Puede ampliar información en el siguiente enlace relativo a divorcios y separaciones con hijos:

Divorcio con Hijos

Cada procedimiento judicial tiene unos plazos concretos pues se gestiona de una manera específica en lo que se refiere a Juzgado, funcionario y trámites procesales que pueden suponer plazos más rápidos o lentos.

Como muy rápido se un proceso de guarda y custodia contencioso puede tardar seis meses, lo normal suele rondar un año y como lento puede demorar un año y medio o incluso más en aquellos casos en los que se debe de resolver un informe psicosocial y el gabinete psicológico adscrito al Juzgado está especialmente saturado.

El hecho de que se interponga un proceso de guarda y custodia contencioso no quiere decir que termine efectivamente en juicio, pues siempre hay que tener predisposición a llegar a un acuerdo amistoso, que podrá llegar en cualquier momento de la tramitación, incluso en el mismo acto del juicio en el que los jueces de familia suelen favorecer y mediar para que los progenitores se entiendan en relación a la custodia y demás medidas de sus hijos.

Siempre será mejor en una separación o divorcio con hijos un acuerdo amistoso, especialmente para los hijos comunes.

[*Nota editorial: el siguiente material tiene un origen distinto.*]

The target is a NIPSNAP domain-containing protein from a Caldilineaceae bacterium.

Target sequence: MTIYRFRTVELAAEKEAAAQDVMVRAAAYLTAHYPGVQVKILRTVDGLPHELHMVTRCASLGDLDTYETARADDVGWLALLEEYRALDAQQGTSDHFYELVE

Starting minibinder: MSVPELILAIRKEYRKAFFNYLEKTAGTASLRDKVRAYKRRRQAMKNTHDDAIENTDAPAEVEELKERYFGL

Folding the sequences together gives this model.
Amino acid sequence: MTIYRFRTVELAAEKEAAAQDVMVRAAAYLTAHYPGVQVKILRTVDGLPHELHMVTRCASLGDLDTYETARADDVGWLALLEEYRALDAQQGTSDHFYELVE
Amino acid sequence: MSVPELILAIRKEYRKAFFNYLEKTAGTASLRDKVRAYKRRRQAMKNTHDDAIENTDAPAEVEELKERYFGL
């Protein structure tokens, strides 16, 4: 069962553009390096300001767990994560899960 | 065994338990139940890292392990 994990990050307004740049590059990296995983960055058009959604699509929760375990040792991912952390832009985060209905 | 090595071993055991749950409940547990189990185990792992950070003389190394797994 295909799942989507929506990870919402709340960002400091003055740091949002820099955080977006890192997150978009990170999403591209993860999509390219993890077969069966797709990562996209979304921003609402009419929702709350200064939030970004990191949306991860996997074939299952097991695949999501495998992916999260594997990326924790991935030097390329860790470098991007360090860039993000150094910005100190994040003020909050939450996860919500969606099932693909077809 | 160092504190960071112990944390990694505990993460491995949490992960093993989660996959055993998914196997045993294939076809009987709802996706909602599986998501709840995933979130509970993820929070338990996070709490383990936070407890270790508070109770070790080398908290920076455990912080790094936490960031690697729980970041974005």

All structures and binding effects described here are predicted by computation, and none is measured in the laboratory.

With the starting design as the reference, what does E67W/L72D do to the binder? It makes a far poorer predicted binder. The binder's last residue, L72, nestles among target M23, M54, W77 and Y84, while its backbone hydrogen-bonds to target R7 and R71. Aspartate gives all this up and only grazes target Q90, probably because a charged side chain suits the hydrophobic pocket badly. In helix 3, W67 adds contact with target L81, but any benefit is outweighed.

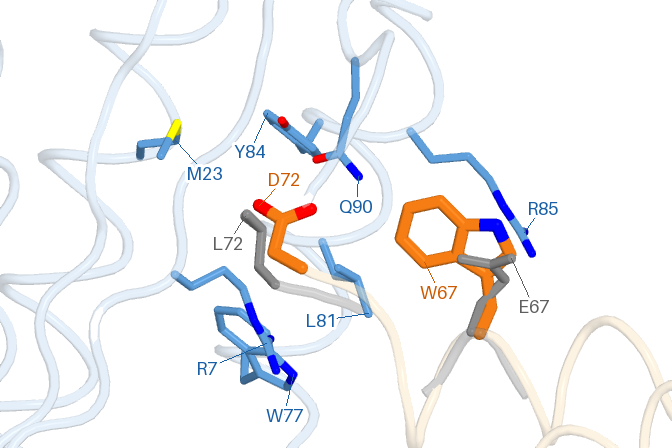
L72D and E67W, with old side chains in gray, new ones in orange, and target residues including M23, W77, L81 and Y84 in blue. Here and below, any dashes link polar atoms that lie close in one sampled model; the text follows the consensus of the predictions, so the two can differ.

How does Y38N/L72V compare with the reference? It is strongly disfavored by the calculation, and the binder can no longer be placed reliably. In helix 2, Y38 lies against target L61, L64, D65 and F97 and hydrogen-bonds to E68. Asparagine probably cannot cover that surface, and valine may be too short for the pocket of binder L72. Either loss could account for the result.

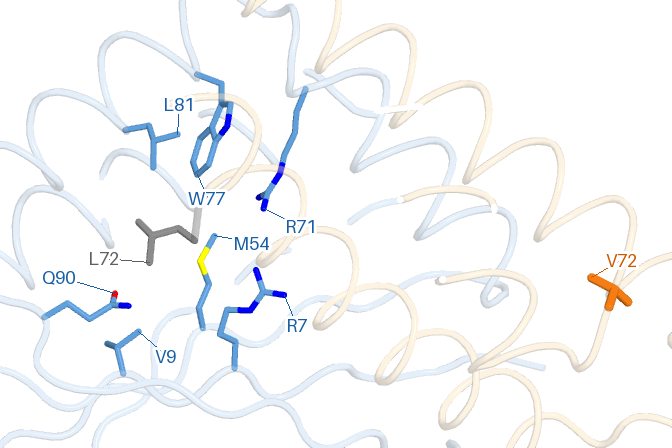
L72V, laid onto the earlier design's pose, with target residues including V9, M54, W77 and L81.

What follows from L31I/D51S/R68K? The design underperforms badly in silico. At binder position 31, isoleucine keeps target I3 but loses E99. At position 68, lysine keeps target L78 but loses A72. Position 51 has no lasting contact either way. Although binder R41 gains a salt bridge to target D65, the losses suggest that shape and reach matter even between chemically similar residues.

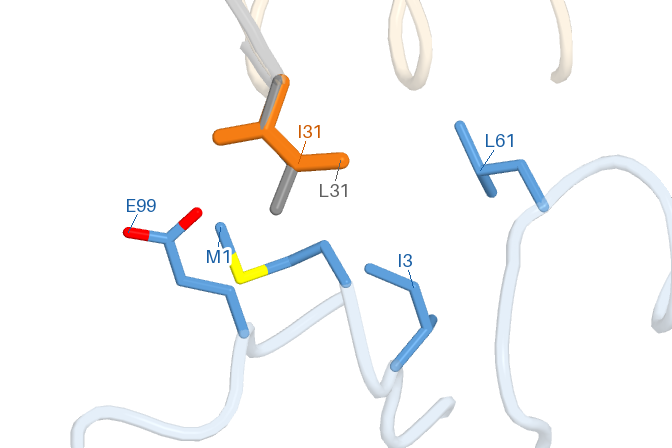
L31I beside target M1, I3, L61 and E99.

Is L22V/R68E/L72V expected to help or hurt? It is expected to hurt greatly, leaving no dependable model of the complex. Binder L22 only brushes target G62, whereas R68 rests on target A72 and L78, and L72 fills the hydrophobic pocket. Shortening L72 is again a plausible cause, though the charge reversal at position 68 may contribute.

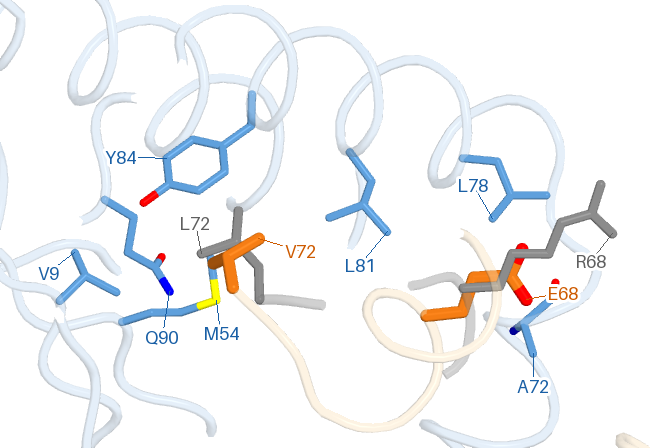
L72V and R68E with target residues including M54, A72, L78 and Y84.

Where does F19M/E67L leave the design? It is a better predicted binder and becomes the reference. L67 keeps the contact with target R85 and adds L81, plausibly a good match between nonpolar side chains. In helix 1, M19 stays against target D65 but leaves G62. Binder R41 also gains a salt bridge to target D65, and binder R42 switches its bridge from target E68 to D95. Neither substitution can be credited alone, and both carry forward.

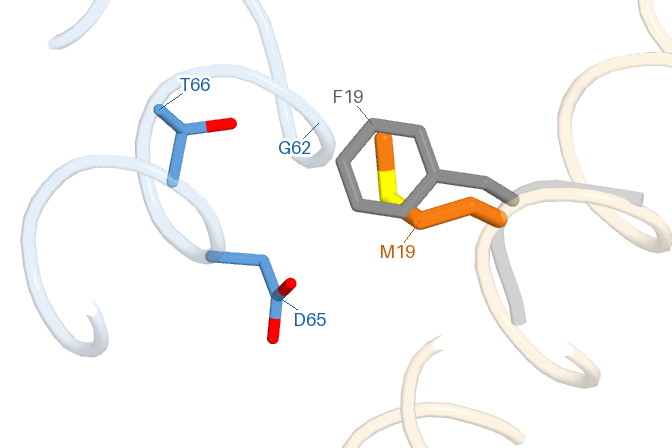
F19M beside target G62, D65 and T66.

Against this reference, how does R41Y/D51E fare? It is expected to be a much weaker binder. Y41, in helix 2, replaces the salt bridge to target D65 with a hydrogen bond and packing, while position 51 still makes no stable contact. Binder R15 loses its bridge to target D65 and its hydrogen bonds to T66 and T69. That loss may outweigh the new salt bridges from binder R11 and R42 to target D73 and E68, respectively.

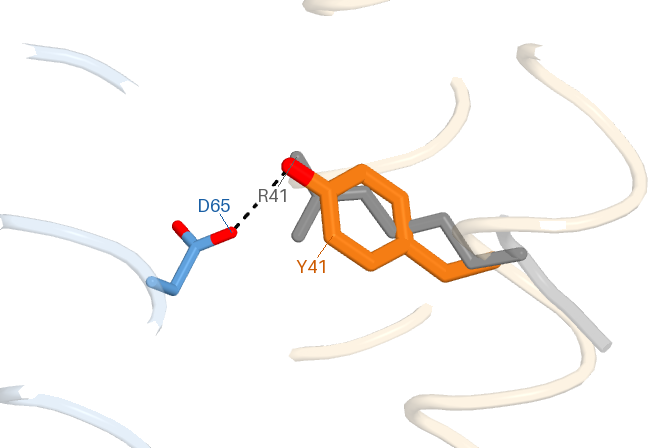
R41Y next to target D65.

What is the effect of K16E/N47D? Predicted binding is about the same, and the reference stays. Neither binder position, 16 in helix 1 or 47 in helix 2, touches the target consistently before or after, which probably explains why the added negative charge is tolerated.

¿Cuánto dura un juicio de custodia?
Mejor una separación amistosa

¿Cuánto tarda un juicio por custodia?

Por ello, la lentitud de un juicio por la custodia de los hijos comunes debe de ser un aliciente que le anime a llegar a un entendimiento, pues normalmente en los procesos de familia con hijos menores ninguno de los progenitores gana, sino todo lo contrario, se suele llegar a peores soluciones legales y en peores términos y condiciones de las que podrían haber sido acordadas amistosamente.

Por ello es tan importante el asesoramiento preventivo unida a la actitud constructiva y cordial de los esposos, pues los beneficiados de la regulación de una separación o divorcio con niños, deben de ser los hijos.

Audiencia final sobre la custodia de los hijos

La vista o audiencia final sobre la custodia de los hijos puede ser la última oportunidad para llegar a un acuerdo entre las partes, pues una vez celebrada siempre existirá una parte a la que la regulación se perciba que le ha resultado más favorecedora y la relación se suele gestionar con menor naturalidad y flexibilidad que si se hubiera acordado amistosamente.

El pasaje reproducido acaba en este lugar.